La mayoría de roguelites tratan la muerte como un reinicio. Hades la trata como un avance narrativo.

Cada vez que Zagreus regresa a la Mansión del Inframundo, los personajes lo recuerdan. Le preguntan cómo le fue. Comentan lo que pasó. Tu padre — el propio dios Hades — apenas levanta la vista del trabajo. Un guardia se burla. Aquiles, tu tutor, te analiza y te da un consejo. Hypnos, el dios del sueño, lleva la cuenta de cómo moriste — y te lo recuerda medio dormido, sin malicia. Cerbero, el perro de tres cabezas, te recibe como si no te hubieras ido nunca.

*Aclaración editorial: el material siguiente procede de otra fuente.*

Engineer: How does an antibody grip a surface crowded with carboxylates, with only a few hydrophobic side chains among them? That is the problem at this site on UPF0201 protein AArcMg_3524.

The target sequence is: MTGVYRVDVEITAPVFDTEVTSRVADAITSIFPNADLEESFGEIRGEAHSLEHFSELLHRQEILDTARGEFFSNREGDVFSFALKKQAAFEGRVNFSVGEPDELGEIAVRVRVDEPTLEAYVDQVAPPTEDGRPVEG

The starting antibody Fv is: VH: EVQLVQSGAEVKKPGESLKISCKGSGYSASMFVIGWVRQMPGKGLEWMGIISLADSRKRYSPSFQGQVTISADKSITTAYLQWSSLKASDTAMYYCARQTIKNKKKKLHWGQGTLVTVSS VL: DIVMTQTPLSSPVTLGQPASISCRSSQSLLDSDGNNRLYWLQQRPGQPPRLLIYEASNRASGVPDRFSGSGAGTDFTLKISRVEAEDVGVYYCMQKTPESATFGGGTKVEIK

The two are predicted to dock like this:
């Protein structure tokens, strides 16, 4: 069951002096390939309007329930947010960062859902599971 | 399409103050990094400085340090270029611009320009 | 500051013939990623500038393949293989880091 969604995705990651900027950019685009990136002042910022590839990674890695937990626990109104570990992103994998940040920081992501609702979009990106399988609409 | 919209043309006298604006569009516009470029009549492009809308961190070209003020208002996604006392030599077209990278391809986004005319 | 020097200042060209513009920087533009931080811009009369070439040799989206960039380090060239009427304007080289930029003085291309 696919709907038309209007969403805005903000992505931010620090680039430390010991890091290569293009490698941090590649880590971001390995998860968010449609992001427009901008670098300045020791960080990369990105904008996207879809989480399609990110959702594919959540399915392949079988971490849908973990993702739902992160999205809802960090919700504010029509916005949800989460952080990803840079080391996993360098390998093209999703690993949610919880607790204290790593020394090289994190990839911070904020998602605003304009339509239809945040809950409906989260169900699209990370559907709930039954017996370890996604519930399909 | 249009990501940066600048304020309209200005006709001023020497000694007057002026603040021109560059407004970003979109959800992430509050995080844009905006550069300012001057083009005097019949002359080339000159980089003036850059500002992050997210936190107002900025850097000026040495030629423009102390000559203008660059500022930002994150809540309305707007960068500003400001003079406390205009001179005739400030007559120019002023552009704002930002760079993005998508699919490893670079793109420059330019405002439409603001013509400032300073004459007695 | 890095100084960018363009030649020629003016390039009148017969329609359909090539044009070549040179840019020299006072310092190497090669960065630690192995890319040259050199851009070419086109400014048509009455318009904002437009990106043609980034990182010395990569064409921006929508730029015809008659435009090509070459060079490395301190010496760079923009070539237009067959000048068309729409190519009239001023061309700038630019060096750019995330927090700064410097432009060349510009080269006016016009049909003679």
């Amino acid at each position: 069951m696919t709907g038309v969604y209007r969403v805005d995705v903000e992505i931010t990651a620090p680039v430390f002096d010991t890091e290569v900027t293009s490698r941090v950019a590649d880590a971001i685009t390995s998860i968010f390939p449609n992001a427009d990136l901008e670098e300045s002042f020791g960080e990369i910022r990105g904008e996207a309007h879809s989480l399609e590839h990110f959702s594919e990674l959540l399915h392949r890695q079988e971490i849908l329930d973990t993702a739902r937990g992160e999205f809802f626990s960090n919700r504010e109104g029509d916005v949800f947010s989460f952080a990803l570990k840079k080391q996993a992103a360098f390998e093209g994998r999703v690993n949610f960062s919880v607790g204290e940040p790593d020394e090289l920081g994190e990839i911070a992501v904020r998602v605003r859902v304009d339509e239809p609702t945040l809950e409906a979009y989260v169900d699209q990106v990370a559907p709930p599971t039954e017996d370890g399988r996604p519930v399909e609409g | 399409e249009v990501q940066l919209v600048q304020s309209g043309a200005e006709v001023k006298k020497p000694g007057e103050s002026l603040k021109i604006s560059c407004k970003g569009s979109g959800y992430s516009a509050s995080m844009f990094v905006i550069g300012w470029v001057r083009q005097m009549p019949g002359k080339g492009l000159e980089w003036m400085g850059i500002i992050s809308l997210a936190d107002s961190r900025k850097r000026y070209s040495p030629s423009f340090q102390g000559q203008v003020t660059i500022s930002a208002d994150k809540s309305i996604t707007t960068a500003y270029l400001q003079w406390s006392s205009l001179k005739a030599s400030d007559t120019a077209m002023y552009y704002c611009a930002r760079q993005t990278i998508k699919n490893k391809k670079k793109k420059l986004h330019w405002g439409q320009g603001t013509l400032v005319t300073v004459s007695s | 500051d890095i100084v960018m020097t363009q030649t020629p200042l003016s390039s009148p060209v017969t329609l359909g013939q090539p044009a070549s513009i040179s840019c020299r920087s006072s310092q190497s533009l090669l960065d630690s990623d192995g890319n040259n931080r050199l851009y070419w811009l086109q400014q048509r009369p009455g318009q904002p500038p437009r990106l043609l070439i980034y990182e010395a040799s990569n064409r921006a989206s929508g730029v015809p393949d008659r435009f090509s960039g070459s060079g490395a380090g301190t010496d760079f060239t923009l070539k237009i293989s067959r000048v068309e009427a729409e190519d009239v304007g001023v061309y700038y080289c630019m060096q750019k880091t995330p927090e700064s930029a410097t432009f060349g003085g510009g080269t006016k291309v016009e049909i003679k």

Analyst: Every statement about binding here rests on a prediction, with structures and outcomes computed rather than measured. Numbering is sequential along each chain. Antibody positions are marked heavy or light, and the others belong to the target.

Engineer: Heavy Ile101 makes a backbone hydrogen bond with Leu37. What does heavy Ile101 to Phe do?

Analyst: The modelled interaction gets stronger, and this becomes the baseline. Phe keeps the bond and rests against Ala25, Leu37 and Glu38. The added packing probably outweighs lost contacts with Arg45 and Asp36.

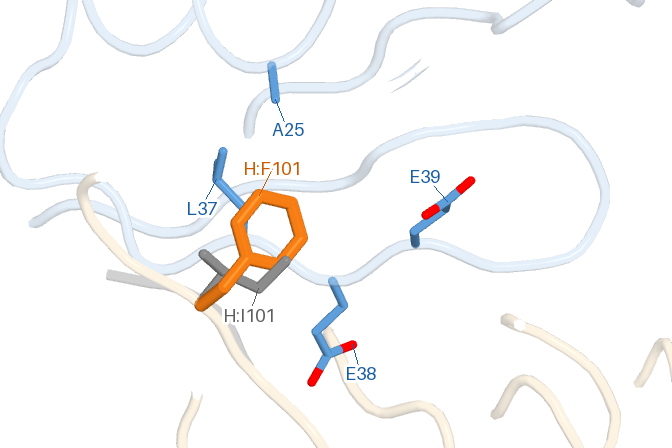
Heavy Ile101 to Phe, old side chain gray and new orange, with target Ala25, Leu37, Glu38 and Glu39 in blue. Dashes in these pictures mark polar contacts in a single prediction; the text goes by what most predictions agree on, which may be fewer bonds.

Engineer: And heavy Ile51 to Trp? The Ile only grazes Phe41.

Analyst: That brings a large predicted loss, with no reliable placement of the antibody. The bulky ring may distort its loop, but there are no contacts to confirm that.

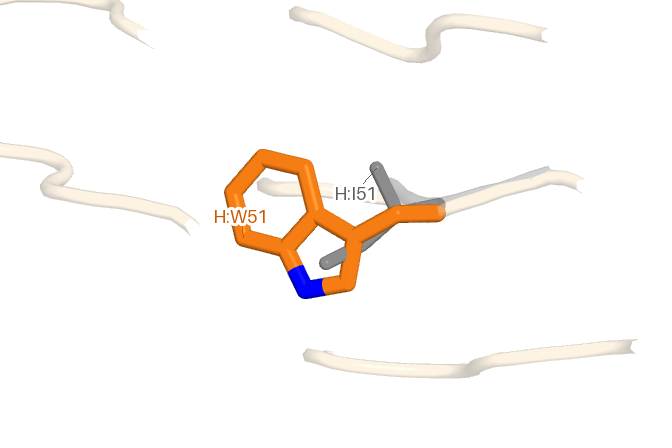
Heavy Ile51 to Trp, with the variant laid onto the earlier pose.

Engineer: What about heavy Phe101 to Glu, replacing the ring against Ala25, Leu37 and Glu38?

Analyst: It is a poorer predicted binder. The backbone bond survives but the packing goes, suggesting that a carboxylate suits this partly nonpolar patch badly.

Greg Kasavin, escritor y director creativo del juego, diseñó este sistema desde una pregunta concreta: ¿qué pasaría si los personajes de un roguelite reconocieran que el jugador va a morir una y otra vez? La respuesta fue convertir esa muerte en parte del guion.

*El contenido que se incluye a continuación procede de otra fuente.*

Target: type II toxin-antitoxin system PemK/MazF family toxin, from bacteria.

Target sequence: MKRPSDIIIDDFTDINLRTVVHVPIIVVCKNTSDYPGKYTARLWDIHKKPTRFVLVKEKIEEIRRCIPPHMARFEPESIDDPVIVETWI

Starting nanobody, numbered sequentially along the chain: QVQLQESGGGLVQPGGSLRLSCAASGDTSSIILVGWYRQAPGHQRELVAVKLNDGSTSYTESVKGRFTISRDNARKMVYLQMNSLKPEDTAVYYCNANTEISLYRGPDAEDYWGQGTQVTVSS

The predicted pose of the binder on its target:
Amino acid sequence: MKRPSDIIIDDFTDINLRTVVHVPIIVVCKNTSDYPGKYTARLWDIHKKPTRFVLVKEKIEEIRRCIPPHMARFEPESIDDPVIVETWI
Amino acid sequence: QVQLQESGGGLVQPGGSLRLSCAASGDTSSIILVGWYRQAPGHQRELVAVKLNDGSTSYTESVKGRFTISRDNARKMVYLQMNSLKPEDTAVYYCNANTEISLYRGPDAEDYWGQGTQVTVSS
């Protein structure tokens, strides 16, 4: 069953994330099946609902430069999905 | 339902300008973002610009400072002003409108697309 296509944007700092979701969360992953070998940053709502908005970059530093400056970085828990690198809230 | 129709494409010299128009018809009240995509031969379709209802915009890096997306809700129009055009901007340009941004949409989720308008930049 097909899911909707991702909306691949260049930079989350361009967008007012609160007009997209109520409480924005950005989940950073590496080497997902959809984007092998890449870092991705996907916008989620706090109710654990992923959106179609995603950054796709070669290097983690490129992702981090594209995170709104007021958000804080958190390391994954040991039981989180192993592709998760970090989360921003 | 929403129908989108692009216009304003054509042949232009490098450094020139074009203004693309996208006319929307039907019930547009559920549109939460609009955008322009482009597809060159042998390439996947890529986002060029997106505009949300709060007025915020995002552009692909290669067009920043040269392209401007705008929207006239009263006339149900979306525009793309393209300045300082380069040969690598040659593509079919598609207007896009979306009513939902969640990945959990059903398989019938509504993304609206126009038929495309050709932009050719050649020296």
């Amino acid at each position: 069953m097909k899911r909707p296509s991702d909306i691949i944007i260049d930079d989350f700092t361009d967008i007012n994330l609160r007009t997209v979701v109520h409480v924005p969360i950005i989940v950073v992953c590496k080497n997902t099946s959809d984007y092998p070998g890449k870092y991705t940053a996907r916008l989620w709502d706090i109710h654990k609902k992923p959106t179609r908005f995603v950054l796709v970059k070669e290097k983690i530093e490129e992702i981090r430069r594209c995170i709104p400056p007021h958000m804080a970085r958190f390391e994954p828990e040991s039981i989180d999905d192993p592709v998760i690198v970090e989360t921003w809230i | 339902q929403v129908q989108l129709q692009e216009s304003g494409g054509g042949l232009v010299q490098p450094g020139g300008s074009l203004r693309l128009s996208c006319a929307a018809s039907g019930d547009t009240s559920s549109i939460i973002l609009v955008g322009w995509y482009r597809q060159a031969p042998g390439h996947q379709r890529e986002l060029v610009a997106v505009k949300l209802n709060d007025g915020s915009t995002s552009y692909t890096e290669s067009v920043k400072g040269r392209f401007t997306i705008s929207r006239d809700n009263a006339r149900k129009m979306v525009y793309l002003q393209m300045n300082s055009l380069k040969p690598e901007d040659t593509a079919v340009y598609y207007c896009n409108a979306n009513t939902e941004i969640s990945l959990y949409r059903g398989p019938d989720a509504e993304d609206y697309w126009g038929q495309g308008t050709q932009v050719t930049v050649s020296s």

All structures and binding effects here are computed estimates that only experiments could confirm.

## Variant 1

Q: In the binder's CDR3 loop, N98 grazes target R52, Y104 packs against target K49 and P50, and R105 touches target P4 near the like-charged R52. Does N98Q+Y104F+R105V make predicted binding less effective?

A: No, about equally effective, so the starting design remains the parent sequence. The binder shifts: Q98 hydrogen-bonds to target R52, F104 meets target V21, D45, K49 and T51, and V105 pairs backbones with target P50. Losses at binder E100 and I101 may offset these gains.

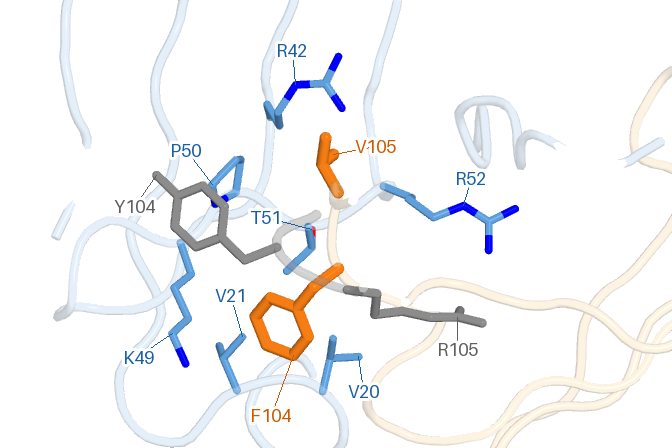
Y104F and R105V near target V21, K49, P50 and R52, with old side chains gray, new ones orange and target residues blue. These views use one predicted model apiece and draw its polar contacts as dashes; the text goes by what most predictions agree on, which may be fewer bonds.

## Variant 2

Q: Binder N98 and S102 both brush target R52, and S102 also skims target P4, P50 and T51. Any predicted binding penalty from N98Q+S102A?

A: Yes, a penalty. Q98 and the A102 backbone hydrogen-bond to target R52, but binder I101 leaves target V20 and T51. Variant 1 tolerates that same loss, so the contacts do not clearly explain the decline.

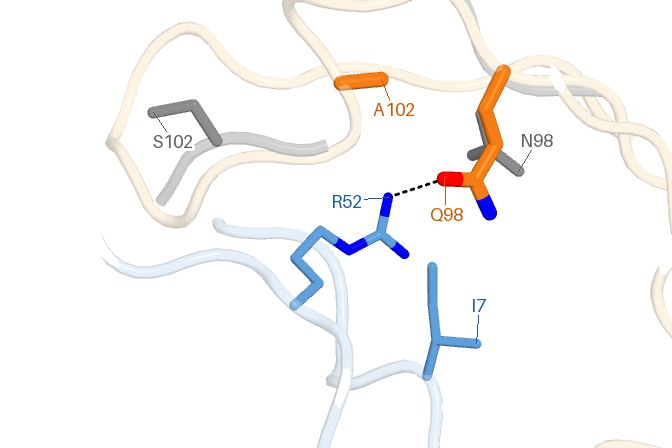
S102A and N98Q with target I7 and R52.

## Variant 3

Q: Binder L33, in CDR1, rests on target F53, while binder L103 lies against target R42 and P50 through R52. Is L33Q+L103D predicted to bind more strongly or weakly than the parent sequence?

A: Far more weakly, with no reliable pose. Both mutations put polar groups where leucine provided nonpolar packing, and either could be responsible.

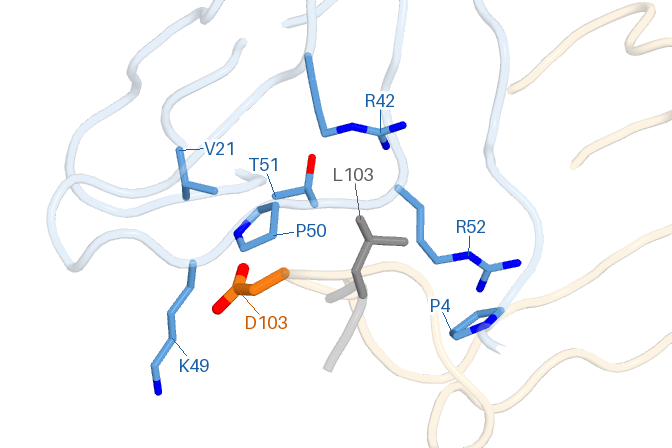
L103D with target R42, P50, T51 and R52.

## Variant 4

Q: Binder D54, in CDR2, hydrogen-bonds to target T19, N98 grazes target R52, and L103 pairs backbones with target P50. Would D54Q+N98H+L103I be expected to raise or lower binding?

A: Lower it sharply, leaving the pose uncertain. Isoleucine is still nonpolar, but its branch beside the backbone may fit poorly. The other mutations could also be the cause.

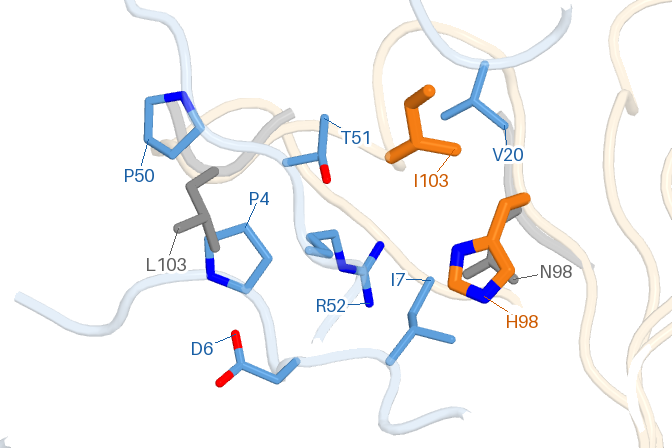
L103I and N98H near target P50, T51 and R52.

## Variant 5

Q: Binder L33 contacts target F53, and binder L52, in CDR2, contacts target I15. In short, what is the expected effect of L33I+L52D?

Hades tiene más de trescientas mil palabras escritas, una parte enorme de ellas en diálogos. Puedes completar el juego y seguir descubriendo conversaciones que no habías visto.


Los dioses del Olimpo también participan. En cada run, uno o varios te ofrecen bendiciones — mejoras que cambian cómo juegas. Poseidón amplifica el retroceso de tus golpes. Ares marca a tus enemigos con un daño que estalla después. Zeus encadena rayos entre enemigos.

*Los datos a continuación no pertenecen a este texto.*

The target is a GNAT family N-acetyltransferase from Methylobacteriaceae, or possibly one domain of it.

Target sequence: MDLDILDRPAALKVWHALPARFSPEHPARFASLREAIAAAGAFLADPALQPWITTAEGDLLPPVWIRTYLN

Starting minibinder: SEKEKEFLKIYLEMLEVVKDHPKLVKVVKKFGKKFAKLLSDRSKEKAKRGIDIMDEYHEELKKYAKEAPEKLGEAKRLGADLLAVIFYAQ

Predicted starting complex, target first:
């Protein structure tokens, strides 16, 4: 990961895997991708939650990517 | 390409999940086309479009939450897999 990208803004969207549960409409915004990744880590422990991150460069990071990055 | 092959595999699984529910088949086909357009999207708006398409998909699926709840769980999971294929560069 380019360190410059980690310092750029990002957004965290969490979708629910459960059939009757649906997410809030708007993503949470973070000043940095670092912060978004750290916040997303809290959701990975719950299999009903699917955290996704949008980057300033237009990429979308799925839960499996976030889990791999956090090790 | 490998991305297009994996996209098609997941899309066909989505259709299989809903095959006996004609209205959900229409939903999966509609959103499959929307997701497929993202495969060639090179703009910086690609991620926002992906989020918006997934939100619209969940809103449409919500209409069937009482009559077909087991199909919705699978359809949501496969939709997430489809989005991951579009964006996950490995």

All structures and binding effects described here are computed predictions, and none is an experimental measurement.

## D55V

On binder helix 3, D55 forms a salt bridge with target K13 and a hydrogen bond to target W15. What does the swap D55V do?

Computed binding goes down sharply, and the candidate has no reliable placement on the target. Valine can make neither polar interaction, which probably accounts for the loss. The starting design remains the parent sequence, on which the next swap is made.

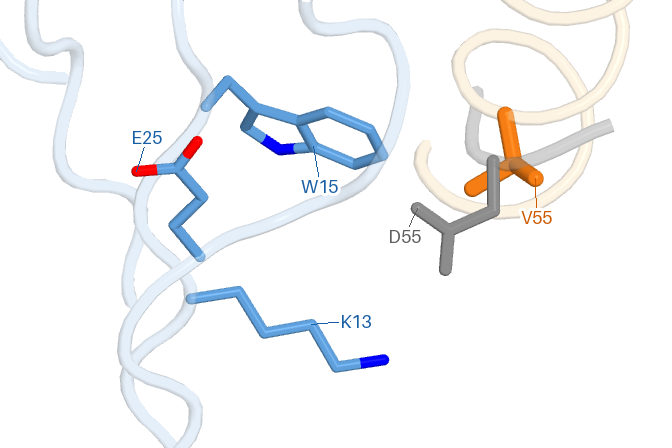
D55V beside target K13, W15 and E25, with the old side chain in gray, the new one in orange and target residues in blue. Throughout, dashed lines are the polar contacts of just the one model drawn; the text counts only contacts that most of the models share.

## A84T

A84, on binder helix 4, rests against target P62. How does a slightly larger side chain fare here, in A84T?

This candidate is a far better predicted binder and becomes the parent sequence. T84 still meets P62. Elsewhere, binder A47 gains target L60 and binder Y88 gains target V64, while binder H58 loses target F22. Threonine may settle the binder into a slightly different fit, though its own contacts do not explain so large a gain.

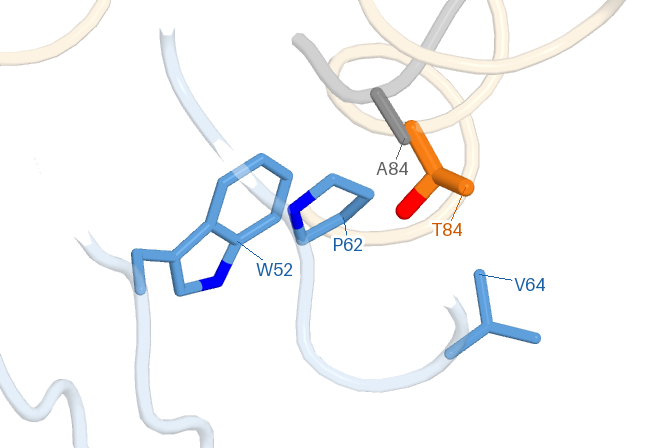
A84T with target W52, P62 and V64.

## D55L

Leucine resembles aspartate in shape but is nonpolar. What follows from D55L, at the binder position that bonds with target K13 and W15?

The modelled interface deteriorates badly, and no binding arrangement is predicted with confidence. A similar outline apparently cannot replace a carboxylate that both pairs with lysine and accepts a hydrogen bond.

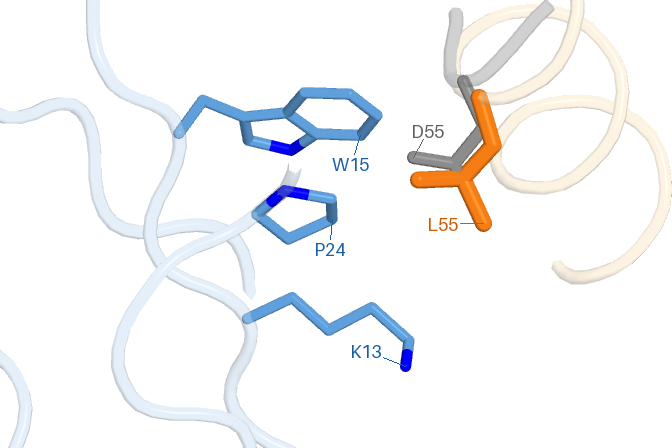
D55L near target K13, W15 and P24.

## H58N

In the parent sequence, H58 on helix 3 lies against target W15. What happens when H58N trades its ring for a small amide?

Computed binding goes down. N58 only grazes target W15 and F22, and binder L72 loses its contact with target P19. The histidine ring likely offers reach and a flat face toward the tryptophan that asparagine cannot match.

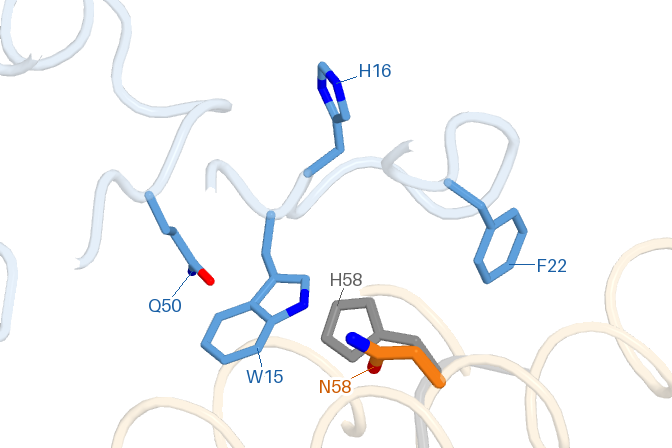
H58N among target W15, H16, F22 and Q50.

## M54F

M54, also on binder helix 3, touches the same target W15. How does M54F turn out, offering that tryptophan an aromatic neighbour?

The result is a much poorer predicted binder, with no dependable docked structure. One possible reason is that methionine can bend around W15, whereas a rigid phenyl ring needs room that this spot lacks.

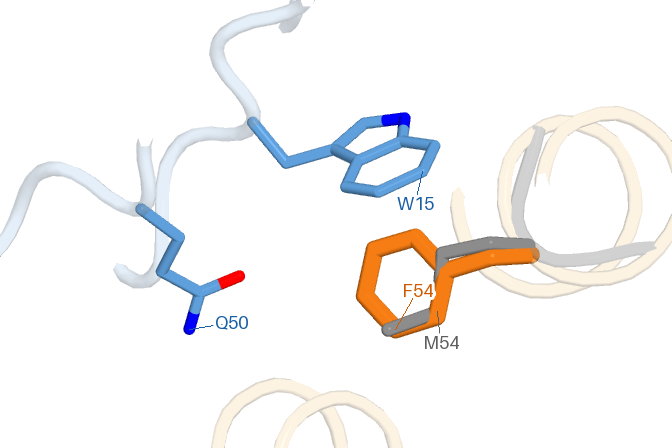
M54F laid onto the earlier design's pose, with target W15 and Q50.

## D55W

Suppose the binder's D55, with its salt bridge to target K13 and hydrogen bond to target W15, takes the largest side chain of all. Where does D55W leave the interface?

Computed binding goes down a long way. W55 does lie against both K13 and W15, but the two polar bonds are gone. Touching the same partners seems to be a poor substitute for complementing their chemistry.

Pero también hablan contigo. Te revelan algo. La relación con cada dios crece a través de las partidas.

Esto no es decoración. Es el juego.

Las bendiciones de los dioses del Olimpo cambian cómo juegas en cada run de Hades


Y no avanzas solo escapando. Avanzas volviendo. Hablando una vez más con Aquiles, con Nyx, con Tánatos, con Megera. La repetición deja de ser repetición y se vuelve intimidad.

Hades no va solo de huir del Inframundo. Va de volver a casa.


La música la compuso Darren Korb, que lleva con Supergiant desde Bastion y que con cada proyecto demuestra que puede hacer algo completamente distinto. En Hades mezcló metal progresivo, música de la Grecia antigua y electrónica.

El resultado suena exactamente como debería sonar el Inframundo si existiera hoy.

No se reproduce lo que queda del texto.